While everyone is focusing on Europe’s problems and Asia’s growth, things in the land to our north have quietly been picking up. Let me give you three reasons why …
#1 — Strong banks
Canadian banks are some of the best run and well capitalized in the whole world. The banking crisis that hit the U.S. and just recently Europe never hit the Canadian banks! So from a safety standpoint, Canada is one of the best investment destinations in the world.
#2 — Strengthening economy
From an economic growth perspective, the Canadian economy has recently been showing signs of strength — as evidenced by the fact that just two weeks ago, at the Bank of Canada interest rate decision meeting, Governor Mark Carney stated,
“In light of the reduced slack in the economy and firmer underlying inflation, some modest withdrawal of the present considerable monetary policy stimulus may become appropriate.”
Basically he said the economy is doing better than expected, so good in fact that the Bank of Canada (BOC) may have to become the first major central bank to begin raising interest rates later this year.

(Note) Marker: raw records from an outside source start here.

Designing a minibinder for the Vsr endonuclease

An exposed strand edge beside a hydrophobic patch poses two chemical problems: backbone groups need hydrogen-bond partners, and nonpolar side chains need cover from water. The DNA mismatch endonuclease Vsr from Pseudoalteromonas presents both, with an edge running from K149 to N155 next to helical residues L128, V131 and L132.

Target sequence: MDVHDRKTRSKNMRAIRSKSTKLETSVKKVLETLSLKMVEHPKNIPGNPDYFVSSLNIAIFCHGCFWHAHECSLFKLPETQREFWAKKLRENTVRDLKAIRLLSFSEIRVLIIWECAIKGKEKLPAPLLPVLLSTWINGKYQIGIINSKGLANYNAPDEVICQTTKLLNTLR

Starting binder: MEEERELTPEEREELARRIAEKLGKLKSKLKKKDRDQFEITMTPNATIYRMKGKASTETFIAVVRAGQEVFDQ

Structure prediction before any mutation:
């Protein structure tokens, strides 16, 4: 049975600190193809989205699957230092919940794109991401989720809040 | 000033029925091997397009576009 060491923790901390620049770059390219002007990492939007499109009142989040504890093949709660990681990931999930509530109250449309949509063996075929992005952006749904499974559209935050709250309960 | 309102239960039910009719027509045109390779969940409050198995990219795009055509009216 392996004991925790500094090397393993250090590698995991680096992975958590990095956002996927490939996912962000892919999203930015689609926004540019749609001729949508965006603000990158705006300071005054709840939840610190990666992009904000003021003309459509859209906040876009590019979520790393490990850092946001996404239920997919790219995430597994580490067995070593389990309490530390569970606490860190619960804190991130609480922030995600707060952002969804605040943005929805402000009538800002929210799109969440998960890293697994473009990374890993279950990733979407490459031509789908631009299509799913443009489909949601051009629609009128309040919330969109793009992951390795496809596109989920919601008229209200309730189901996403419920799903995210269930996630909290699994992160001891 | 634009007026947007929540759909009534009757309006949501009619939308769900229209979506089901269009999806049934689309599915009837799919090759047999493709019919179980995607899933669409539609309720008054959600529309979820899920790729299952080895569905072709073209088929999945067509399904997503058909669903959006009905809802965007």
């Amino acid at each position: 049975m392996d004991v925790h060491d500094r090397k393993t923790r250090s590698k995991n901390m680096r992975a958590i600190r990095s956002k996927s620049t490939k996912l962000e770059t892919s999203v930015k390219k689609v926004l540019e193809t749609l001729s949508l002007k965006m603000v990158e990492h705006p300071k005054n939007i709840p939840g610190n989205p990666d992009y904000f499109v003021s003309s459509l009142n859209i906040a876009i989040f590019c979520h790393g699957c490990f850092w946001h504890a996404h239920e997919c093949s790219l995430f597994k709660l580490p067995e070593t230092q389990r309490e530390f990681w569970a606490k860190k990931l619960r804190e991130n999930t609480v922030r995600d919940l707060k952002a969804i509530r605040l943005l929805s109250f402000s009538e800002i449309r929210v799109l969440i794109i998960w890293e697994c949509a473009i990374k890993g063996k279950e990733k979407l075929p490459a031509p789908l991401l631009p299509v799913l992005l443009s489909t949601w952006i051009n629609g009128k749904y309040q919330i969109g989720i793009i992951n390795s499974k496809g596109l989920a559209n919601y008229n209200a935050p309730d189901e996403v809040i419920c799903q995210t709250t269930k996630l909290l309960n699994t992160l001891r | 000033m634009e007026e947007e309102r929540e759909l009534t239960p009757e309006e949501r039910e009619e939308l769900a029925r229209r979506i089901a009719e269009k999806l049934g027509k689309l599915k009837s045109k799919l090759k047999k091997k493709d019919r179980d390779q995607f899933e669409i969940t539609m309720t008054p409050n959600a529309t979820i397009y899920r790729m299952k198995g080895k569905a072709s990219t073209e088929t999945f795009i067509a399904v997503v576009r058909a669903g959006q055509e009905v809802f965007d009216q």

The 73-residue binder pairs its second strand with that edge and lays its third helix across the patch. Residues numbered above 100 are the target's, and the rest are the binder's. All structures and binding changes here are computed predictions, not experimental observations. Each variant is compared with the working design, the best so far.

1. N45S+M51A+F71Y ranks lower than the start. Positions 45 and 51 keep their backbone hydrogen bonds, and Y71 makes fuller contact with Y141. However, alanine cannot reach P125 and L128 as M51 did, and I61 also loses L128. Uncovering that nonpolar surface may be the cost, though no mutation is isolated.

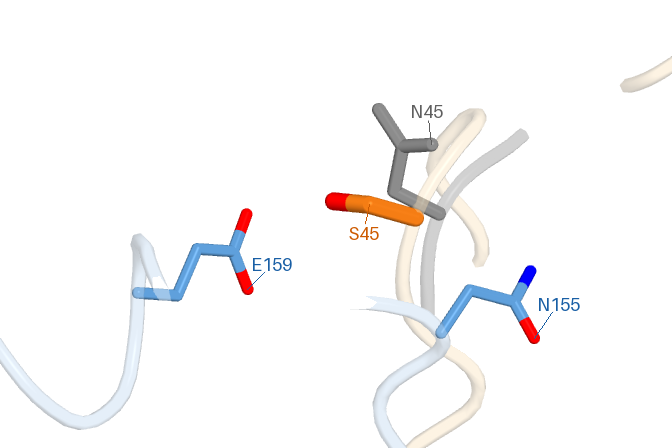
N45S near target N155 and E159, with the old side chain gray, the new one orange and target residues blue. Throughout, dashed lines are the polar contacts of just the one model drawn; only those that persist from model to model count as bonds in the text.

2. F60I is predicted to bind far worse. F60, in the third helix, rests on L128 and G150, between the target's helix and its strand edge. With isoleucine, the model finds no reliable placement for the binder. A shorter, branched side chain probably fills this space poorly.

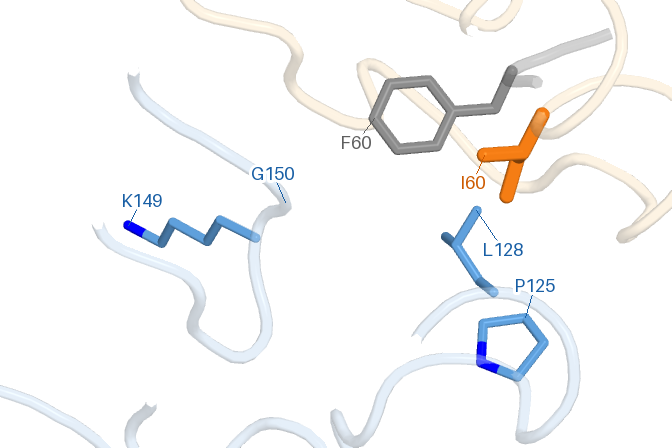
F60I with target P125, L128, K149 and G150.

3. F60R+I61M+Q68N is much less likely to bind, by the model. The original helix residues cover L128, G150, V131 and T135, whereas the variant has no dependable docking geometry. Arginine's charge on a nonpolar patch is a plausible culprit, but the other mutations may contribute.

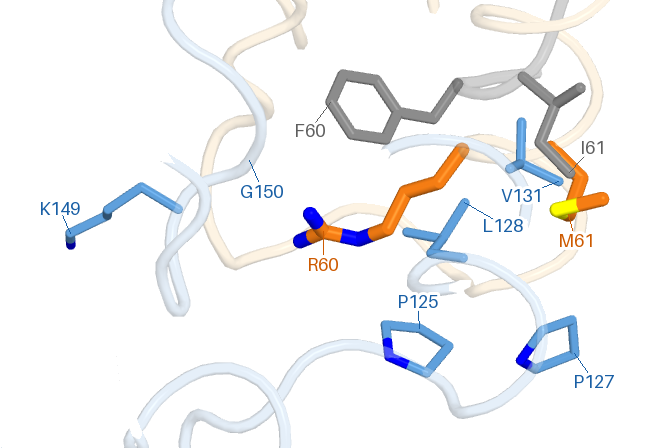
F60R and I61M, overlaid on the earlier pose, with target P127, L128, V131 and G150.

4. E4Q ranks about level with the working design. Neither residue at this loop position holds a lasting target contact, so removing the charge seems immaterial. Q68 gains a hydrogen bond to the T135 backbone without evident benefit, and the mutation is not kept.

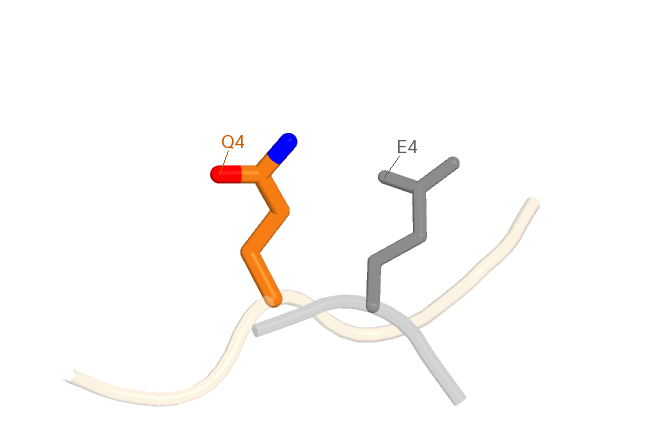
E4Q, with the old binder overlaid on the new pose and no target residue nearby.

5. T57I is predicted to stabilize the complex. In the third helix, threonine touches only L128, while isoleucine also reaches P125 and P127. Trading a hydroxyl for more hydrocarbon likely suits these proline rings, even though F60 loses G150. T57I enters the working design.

That screams bullish opportunity for the contrarian investor!
#3 — Abundant resources
Much of Canada’s economy is focused on natural resource demand. And with oil, gold, and silver prices all solidly positive for the year and economic demand inching higher in the U.S., there are bullish prospects for the Canadian economy. They have even increased trade relations with China this year, opening up a potentially huge market for energy, uranium and base metal export.
With all this bullishness, you’d think the Canadian stock market would be soaring year-to-date. But as you can see in the chart below, it’s quite the opposite …
As of the close Friday, the Canadian market was up less than 4 percent, not even half of the U.S. markets performance. Additionally, we’ve seen more weakness this week when data showed Canadian GDP fell by 0.1 percent in February.
But I think this weakness in the Canadian market presents an opportunity!
The Canadian GDP reading is now over two months old, and the comments from the BOC were in real time. Additionally, a lot of the weakness in the GDP number was due to temporary factors. So while you never like to see declining economic growth, I think letting this one data point color your outlook bearish on Canada is a big mistake.
One way to take advantage of this opportunity in Canada is through the iShares MSCI Canada Index ETF (EWC). This exchange traded fund gives you broad, diversified exposure to some of the largest Canadian companies on the market.
Remember, being a contrarian investor requires that you always keep one eye on what the market is focused on, and one eye on areas the market is ignoring. That’s a virtual sure-fire strategy to get you ahead of the crowd and positioned for big potential opportunities.